The opinion also relies upon two decisions of the appellate court, neither of which came on to be decided in this court. Neither of them involved a highway projecting beyond the limits of the annexing municipality, and both of them involved highways that paralleled the boundaries of the annexing municipality, which under the statute, could legally have been annexed. In the first of these cases, Village of Flossmoor v. Mutual National Bank of Chicago, 23 Ill. App. 2d 440, the village sought to annex territory that la)'- west of, and parallel to, Kedzie Avenue for a distance of approximately 2100 feet. The east half of Kedzie Avenue was within the village limits for the entire distance but the west half was not. The opinion of the appellate court sustaining the annexation does not contain a full description of the physical situation, and the impression could be derived from it that there was a gap of 50 feet (one half the width of Kedzie Avenue) between the village limits and the territory to be annexed for the full distance along Kedzie Avenue. That is not the situation, however, for the record in that case shows that the west half of Kedzie Avenue was annexed for a distance of 630 feet. In the course of its opinion the appellate court said, “* * * Kedzie Avenue is the common boundary between Floss-moor and the territory. ‘Contiguity exists where boundary lines are coterminous.’ Rafferty v. City of Covina, 133 Cal. App. 2d 745, 285 P.2d 94, 99 (1955); State ex rel. Pan American Production Co. v. Texas City, 157 Tex. 450, 303 S.W.2d 780, 784 (1957).” (23 Ill. App. 2d at 445.) Both the California and the Texas case involved a single boundary line, and neither case supports the proposition that there can be two distinct “common boundaries.”
The language used in the opinion in the Flossmoor case led, in my opinion, to positive error in the second decision of the appellate court cited in the majority opinion, People ex rel. Henderson v. City of Bloomington, 38 Ill.

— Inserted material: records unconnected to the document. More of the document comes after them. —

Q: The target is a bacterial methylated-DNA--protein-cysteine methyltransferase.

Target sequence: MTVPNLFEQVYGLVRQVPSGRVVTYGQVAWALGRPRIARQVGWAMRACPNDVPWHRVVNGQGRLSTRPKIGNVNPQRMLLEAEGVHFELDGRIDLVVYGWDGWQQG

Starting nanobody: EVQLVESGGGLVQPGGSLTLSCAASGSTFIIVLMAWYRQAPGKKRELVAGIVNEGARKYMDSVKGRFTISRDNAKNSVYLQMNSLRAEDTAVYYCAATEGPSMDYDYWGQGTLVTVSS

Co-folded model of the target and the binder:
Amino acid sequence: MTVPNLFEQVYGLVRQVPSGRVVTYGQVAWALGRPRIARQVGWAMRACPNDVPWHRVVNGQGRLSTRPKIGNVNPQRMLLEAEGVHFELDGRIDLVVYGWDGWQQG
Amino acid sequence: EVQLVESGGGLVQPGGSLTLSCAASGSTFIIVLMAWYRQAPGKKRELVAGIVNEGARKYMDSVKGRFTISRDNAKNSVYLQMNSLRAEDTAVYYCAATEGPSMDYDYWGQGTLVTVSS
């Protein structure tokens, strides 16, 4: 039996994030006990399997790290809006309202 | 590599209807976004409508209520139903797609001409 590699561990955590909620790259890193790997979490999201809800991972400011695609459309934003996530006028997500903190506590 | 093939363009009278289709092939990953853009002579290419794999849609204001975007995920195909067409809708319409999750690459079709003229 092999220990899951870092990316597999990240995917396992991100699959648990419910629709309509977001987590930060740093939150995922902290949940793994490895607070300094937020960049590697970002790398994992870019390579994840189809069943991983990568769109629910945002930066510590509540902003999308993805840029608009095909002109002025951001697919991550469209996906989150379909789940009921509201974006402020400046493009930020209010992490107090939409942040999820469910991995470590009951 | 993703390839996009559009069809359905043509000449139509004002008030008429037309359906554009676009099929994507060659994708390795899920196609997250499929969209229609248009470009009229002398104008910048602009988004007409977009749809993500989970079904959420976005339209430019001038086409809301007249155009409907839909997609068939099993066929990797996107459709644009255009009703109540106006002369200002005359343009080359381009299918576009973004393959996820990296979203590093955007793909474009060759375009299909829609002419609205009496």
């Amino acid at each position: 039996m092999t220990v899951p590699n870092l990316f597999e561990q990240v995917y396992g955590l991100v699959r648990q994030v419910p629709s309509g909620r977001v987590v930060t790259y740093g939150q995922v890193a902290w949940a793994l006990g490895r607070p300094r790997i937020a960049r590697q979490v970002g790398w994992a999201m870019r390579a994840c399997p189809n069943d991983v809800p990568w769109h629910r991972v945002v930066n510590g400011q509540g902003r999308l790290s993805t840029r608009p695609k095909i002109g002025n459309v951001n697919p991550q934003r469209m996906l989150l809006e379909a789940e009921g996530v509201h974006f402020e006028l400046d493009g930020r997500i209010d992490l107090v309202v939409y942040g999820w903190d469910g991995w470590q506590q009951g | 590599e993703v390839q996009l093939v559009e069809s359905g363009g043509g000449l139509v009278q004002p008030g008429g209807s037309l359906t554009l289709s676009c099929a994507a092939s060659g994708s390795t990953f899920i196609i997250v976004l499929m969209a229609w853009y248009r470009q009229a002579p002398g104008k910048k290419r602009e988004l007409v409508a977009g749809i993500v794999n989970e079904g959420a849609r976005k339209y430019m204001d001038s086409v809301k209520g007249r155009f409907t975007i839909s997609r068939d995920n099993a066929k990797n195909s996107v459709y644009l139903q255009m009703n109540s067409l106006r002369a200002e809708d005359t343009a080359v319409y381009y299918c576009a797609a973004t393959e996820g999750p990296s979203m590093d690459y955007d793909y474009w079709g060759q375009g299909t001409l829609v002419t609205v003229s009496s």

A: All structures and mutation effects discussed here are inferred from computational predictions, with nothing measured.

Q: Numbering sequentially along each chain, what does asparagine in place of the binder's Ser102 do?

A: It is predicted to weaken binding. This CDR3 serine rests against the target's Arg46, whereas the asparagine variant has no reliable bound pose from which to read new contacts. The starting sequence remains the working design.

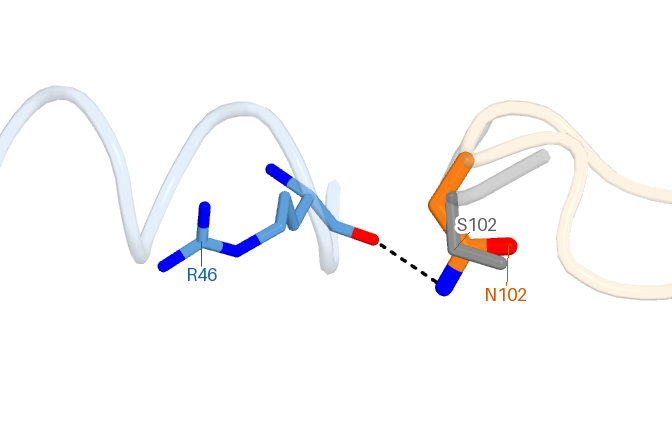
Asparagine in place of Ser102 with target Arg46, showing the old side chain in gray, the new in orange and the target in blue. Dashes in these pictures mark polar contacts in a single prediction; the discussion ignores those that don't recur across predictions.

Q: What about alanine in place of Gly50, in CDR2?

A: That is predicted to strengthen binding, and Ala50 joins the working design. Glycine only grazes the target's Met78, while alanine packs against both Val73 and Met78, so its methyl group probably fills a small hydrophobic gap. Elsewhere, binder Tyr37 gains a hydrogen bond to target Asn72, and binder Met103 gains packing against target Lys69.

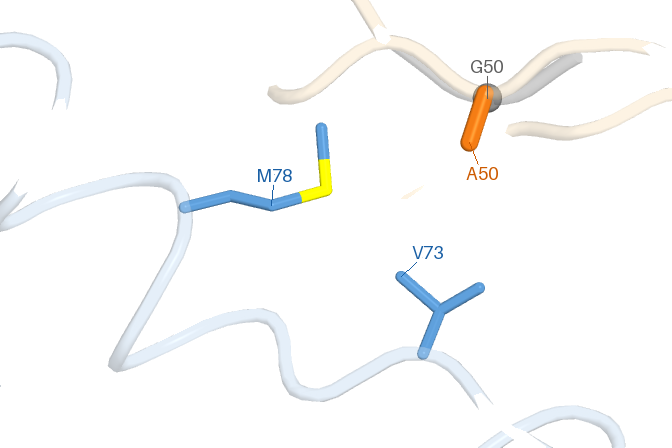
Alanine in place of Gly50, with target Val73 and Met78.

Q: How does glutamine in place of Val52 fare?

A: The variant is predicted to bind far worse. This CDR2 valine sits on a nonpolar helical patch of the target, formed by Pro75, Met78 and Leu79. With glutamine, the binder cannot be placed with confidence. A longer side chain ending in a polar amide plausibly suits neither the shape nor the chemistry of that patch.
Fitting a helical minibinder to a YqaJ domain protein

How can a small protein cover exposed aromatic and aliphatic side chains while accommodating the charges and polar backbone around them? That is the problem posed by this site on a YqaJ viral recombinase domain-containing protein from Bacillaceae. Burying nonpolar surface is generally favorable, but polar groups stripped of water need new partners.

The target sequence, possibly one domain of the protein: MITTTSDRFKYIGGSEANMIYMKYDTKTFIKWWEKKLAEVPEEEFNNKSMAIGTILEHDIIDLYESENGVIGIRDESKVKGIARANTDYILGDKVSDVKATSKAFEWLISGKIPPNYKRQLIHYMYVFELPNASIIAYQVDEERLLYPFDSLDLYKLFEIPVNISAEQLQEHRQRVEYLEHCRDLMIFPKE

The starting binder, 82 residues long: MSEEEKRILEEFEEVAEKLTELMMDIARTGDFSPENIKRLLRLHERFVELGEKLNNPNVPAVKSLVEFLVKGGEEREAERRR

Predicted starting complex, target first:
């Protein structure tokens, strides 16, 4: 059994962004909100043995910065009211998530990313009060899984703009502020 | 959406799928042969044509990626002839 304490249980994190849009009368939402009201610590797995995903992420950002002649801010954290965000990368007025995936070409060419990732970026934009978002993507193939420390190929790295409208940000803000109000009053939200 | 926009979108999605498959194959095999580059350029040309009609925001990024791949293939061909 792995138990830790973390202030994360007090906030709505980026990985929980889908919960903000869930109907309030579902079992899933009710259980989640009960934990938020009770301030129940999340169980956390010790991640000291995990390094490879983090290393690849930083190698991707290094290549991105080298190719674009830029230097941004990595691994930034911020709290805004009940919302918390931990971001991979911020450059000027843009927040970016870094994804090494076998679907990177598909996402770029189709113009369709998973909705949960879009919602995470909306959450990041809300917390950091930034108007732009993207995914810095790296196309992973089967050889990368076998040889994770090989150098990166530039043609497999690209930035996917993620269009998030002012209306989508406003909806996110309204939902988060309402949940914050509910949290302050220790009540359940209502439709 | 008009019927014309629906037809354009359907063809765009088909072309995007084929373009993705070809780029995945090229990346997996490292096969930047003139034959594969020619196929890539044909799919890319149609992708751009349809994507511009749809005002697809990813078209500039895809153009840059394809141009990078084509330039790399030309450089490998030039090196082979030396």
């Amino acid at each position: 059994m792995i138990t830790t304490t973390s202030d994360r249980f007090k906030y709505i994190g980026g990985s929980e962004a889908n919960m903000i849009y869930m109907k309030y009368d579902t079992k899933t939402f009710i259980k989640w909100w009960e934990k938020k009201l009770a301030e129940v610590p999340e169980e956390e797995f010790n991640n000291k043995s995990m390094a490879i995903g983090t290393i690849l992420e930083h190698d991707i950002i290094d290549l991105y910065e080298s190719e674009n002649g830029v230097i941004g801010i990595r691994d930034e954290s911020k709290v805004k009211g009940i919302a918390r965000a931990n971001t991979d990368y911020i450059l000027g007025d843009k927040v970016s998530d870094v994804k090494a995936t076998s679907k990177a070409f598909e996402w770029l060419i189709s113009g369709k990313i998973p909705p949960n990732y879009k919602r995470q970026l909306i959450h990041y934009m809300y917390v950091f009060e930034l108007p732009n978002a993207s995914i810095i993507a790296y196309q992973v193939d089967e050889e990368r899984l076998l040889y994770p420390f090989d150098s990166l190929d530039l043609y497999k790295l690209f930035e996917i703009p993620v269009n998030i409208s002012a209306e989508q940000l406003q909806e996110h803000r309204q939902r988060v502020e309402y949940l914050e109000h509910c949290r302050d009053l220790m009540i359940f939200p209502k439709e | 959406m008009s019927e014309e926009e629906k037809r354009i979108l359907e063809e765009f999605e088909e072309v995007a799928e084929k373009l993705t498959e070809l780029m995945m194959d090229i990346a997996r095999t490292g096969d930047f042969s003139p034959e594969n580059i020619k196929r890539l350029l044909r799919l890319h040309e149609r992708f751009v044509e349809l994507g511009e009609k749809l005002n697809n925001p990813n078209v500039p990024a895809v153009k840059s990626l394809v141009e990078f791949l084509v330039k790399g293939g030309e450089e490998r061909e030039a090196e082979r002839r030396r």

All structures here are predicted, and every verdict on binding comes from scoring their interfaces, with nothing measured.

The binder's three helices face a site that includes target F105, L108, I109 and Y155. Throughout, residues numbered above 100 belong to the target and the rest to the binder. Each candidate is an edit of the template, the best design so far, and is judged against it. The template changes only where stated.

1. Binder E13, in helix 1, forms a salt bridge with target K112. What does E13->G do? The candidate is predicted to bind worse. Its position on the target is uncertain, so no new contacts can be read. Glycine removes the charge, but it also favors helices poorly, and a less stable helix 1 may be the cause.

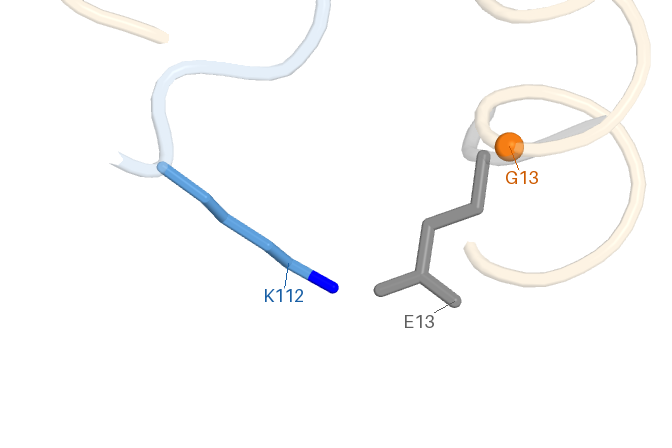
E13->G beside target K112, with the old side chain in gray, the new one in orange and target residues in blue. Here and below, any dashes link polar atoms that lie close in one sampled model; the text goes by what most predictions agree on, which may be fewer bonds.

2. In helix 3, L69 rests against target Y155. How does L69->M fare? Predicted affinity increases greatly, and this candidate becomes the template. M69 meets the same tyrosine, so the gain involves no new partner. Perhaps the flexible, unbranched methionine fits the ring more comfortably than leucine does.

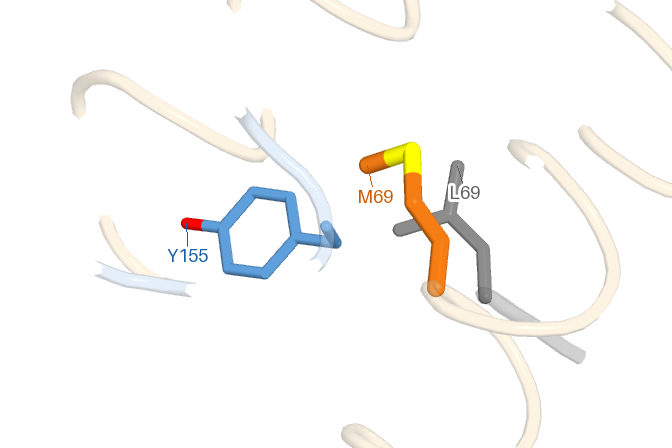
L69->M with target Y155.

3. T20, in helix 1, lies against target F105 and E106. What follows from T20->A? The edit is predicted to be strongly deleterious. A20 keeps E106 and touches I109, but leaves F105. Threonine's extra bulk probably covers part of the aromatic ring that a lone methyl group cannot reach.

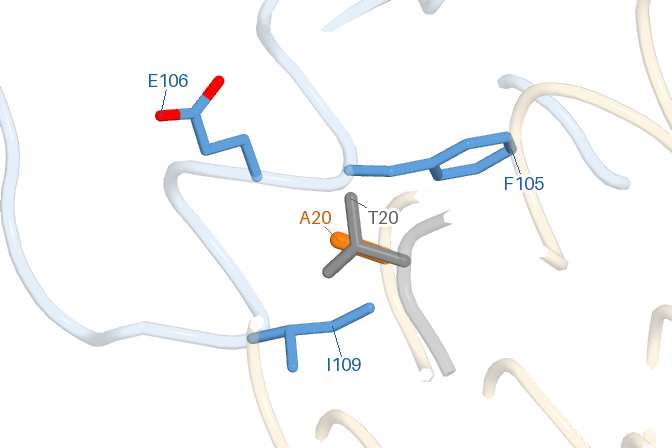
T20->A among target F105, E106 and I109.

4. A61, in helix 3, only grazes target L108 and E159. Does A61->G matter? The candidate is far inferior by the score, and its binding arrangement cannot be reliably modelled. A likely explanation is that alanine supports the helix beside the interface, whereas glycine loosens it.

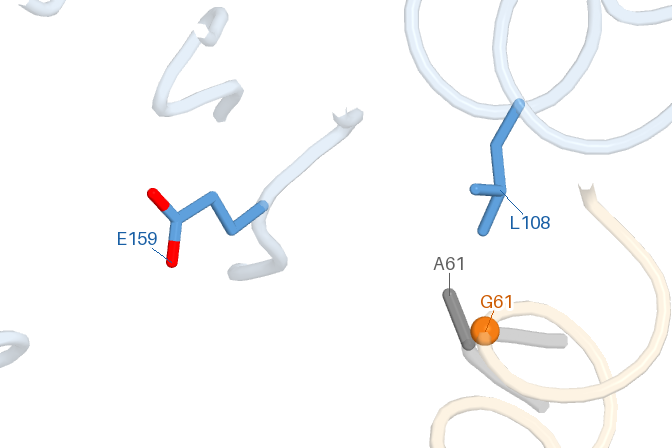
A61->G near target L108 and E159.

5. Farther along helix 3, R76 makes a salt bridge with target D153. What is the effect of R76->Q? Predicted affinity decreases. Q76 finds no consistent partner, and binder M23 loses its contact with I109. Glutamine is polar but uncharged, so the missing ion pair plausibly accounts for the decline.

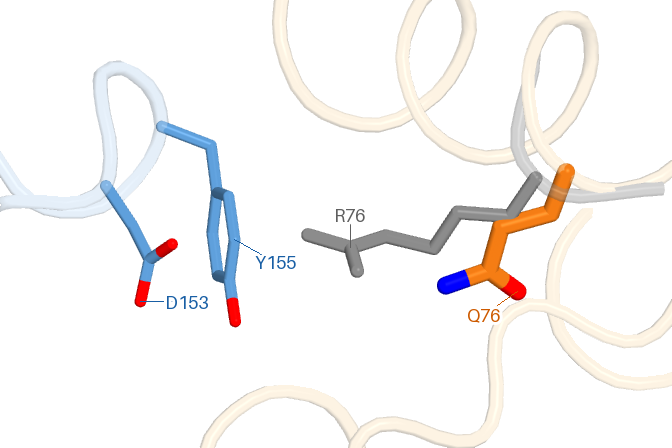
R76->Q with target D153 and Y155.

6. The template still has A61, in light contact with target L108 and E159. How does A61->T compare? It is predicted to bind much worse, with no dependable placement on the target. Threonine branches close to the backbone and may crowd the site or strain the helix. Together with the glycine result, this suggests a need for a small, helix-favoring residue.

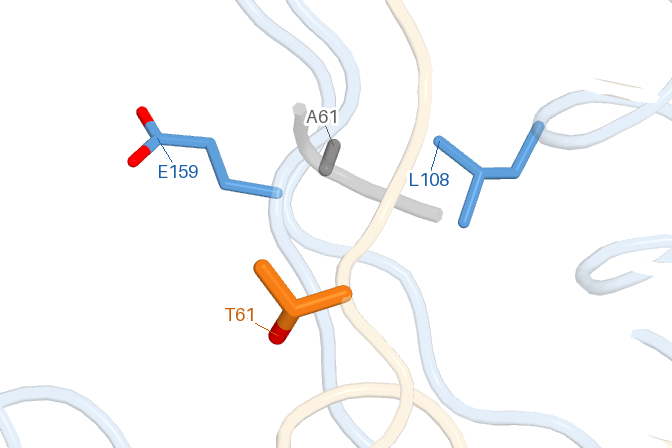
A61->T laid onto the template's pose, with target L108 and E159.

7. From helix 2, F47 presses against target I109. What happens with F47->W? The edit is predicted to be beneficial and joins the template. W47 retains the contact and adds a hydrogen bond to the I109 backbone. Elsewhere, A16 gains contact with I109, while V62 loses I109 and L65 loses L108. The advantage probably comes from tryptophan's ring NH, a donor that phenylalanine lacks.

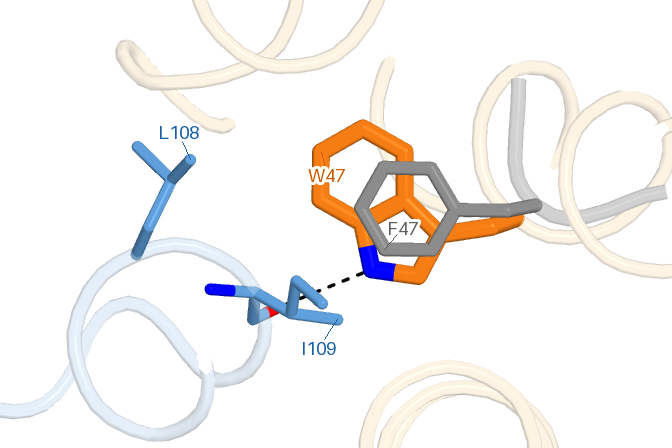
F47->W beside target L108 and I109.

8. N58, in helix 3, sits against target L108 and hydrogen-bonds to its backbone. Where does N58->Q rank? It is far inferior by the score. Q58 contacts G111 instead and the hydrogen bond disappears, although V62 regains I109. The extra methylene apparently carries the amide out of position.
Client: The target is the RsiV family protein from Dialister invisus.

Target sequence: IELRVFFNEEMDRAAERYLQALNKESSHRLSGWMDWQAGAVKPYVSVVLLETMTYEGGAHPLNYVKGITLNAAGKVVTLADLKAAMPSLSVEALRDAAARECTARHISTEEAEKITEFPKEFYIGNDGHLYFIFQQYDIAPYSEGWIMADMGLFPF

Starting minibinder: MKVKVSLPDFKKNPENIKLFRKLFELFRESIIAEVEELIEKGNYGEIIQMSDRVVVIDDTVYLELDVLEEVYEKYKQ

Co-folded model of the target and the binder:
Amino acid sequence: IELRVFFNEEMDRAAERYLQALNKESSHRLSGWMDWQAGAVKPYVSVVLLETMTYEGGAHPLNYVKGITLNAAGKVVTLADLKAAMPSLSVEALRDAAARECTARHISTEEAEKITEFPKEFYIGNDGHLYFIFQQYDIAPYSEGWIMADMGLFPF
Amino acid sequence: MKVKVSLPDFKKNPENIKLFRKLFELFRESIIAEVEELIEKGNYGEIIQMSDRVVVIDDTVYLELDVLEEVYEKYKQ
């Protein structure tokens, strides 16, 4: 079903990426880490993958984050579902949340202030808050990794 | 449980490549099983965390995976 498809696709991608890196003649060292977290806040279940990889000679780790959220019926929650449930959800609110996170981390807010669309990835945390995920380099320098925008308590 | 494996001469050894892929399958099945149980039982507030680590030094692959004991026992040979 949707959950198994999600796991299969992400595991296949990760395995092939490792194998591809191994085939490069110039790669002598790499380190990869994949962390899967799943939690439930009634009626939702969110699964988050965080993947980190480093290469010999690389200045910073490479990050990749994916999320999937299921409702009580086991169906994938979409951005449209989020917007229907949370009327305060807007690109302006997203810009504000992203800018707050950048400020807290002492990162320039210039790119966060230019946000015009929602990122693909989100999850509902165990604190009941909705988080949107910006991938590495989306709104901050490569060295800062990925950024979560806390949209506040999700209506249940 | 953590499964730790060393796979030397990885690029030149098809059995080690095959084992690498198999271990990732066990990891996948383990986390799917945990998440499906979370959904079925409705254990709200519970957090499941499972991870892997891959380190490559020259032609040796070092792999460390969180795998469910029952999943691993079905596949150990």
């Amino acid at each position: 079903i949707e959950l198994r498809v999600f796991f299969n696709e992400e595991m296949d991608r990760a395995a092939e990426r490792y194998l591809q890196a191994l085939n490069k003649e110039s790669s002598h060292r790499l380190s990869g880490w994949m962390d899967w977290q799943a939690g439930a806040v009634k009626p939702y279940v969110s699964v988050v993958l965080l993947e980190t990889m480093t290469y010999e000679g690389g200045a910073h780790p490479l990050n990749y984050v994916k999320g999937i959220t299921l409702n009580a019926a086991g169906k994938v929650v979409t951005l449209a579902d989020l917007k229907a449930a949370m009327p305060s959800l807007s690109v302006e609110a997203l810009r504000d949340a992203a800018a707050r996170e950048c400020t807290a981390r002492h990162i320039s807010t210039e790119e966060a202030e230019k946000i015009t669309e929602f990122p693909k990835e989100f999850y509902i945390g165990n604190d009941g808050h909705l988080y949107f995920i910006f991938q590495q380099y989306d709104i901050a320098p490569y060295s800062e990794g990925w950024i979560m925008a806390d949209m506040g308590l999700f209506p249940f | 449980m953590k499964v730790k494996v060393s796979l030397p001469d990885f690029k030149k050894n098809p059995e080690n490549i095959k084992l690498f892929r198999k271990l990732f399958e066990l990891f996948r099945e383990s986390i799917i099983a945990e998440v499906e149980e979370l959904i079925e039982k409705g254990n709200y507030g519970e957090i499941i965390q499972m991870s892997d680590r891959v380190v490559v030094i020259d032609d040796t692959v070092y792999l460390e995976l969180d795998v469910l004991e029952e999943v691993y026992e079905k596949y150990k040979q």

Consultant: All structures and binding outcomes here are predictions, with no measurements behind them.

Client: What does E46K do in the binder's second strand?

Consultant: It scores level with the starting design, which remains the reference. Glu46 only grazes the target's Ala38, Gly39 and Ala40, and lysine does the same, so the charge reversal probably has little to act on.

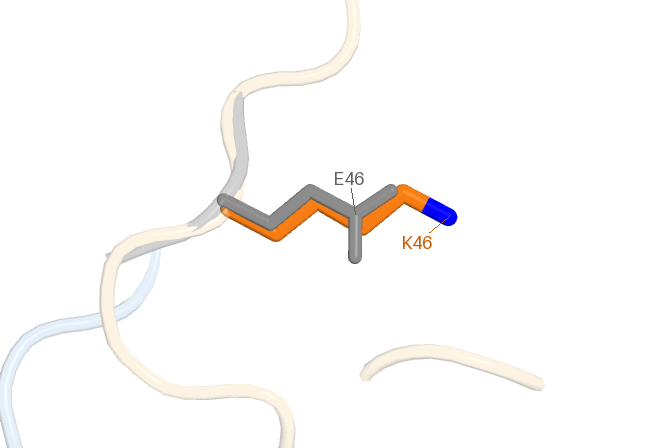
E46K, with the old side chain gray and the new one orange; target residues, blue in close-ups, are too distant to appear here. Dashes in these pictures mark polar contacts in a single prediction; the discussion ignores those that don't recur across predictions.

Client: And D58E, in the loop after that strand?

App. 2d 9. There the City of Bloomington sought to annex property which lay across the highway from the city boundaries. “[Ujnder the authority of the Flossmoor case” the appellate court decided that the tract sought to be annexed “must be held to be reasonably contiguous to the limits of Bloomington.” The difficulty with this conclusion, of course, is that the legislature has authorized only the annexation of “contiguous territory.” It is a fair assumption, I think, from the history of annexation legislation and litigation in this state, that if the General Assembly had intended to authorize the annexation of “reasonably contiguous” territory, it would have said so. Cf. In re Lancaster City Ordinance, 374 Pa. 546, 98 A.2d 34 (1953).
Mr. Justice Hershey joins in this dissent.